Qua. Nov 13th, 2024
As leis da cidade | Espaço dedicado a textos sobre legislação

Tiago Azevedo Ramalho

 

[Primeiro texto: aqui.]

 

– 8. De Planned Parenthood vs Casey (1992) até Dobbs vs. Jackson (2022). A lição de Roe vs. Wade veio, posteriormente, a ser confirmada pelo – entre outros – acórdão Planned Parenthood vs Casey (1992). Pese embora certa redefinição do entendimento do Tribunal, abandonando (segundo a mais determinante das posições em que se dividiu o corpo de juízes) o modelo de tripartição dos tempos de gravidez, com diferentes níveis de intervenção consentida estadual consentida em cada um deles (n.º 7), a favor de um critério de distinção entre viabilidade e inviabilidade do feto, e excluindo que, na fase de inviabilidade, pudesse haver restrições ao aborto que constituíssem uma «oneração excessiva» («undue burden»), confirma, no essencial, a lição de Roe vs. Wade: a conclusão de que do texto constitucional decorre a exigência de reconhecimento, em termos amplos, da possibilidade de aborto provocado. Importante é ainda observar como, na sua fundamentação, o Tribunal sustenta que Roe vs. Wade provocou uma mudança no modo de interacção humana que não caberia agora colocar em causa, numa como que interpretação linear e progressivista da história.
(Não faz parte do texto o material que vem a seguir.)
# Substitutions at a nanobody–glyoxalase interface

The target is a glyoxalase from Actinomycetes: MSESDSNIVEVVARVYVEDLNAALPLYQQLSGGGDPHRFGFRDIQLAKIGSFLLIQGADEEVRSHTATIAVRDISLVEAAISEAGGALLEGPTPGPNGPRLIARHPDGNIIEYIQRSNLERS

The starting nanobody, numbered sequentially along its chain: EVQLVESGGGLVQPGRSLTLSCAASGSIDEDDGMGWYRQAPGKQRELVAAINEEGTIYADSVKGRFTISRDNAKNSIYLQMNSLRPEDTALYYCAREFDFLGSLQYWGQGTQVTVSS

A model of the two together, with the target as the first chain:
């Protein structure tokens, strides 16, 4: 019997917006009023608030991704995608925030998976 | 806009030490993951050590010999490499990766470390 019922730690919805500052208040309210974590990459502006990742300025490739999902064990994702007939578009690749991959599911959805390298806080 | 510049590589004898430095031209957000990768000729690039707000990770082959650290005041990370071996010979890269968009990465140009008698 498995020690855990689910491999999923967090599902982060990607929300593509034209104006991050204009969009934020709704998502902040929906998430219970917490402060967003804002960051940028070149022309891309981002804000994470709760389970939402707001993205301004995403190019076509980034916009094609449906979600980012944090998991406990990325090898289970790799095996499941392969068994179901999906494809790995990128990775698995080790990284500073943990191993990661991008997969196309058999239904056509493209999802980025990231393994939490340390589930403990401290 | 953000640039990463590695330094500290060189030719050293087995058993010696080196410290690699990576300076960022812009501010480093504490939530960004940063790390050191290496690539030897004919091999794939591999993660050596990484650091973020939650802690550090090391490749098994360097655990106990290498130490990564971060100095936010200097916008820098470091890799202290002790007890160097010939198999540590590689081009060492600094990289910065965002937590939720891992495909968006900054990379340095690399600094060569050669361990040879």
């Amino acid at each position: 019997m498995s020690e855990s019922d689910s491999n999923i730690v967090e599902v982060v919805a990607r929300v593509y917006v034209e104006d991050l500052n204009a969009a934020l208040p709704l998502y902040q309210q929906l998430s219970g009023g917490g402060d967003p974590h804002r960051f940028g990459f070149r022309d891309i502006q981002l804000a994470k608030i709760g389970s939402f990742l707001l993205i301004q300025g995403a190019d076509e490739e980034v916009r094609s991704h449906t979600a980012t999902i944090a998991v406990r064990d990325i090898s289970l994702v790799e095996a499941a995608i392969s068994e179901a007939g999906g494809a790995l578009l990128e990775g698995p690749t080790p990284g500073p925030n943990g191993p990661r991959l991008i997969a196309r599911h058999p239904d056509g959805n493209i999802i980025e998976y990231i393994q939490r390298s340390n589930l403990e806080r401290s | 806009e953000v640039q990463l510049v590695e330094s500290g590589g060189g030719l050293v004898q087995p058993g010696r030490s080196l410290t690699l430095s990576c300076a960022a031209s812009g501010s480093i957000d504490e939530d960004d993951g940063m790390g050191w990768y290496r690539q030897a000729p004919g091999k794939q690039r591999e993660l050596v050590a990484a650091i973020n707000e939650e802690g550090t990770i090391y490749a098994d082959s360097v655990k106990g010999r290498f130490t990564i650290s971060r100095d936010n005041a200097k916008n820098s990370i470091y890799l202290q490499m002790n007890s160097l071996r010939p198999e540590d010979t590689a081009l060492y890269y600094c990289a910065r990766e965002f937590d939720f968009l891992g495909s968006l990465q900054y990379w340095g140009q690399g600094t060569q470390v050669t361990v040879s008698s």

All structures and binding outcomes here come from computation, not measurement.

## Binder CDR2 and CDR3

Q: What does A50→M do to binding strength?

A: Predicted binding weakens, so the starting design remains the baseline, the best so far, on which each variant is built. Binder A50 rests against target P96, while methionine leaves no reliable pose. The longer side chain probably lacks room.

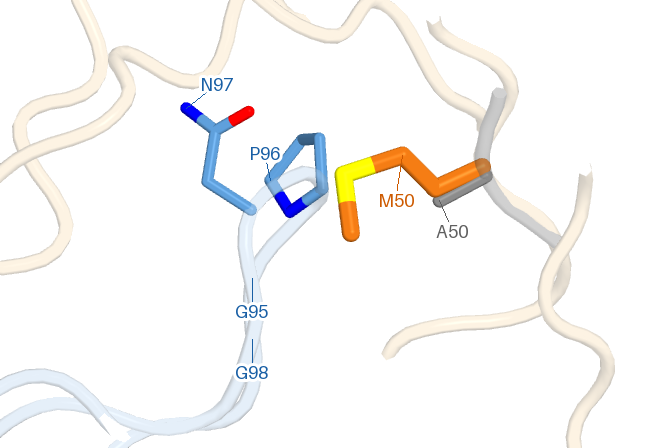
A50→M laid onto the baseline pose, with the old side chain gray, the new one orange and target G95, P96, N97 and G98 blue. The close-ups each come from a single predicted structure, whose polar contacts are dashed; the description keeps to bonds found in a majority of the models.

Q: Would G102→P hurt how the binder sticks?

Apenas em data mais recente, com o acórdão Dobbs vs. Jackson (2022), se deu finalmente uma inflexão. Contrariamente ao que, nos tempos que imediatamente se seguiram à publicação do aresto, foi amplamente sugerido pelos meios de comunicação, não teve tal acórdão por intuito introduzir nenhuma ruptura de sabor «reaccionário» no Direito norte-americano. Limitou-se, na verdade, a restaurar aquele que fora o modelo de fontes de Direito vigente até Roe vs. Wade e que até hoje vigora no continente europeu, nos termos do qual o regime de resposta ao aborto é matéria passível de regulação legislativa, e que a sua admissibilidade não é imposta por nenhum texto constitucional na interpretação de um corpo selecto e restrito de magistrados judiciais. Aliás, hoje, em 2024, a maioria dos Estados federados norte-americanos continuam a reconhecer com amplíssima latitude a possibilidade de provocação do aborto. Para usarmos os termos altamente partidarizados do discurso norte-americano, Dobbs vs. Jackson não é, sequer, um acórdão pro-life, mas (digamos) pro-politics: quer dizer, de restauração de um espaço para o confronto e deliberação política, resulte ele em soluções pro-life ou pro-choice (teria noutro caso podido ser obtida uma maioria de 6 contra 3?). Vejamos algumas passagens:

«O aborto constitui uma profunda questão moral na qual os americanos sustentam posições fortemente conflituantes. Alguns acreditam com fervor que uma pessoa humana adquire existência na concepção e que o aborto coloca termo a uma vida inocente. Outros sentem com igual intensidade que qualquer regulação do aborto invade o direito da mulher de controlar o seu próprio corpo e obsta a que as mulheres possam atingir total igualdade. Finalmente, outros, num terceiro grupo, julgam que o aborto deve ser permitido sob algumas, mas não todas as circunstâncias, e aqueles que se situam neste grupo sustentam uma diversidade de posições sobre as restrições específicas que devam ser impostas.»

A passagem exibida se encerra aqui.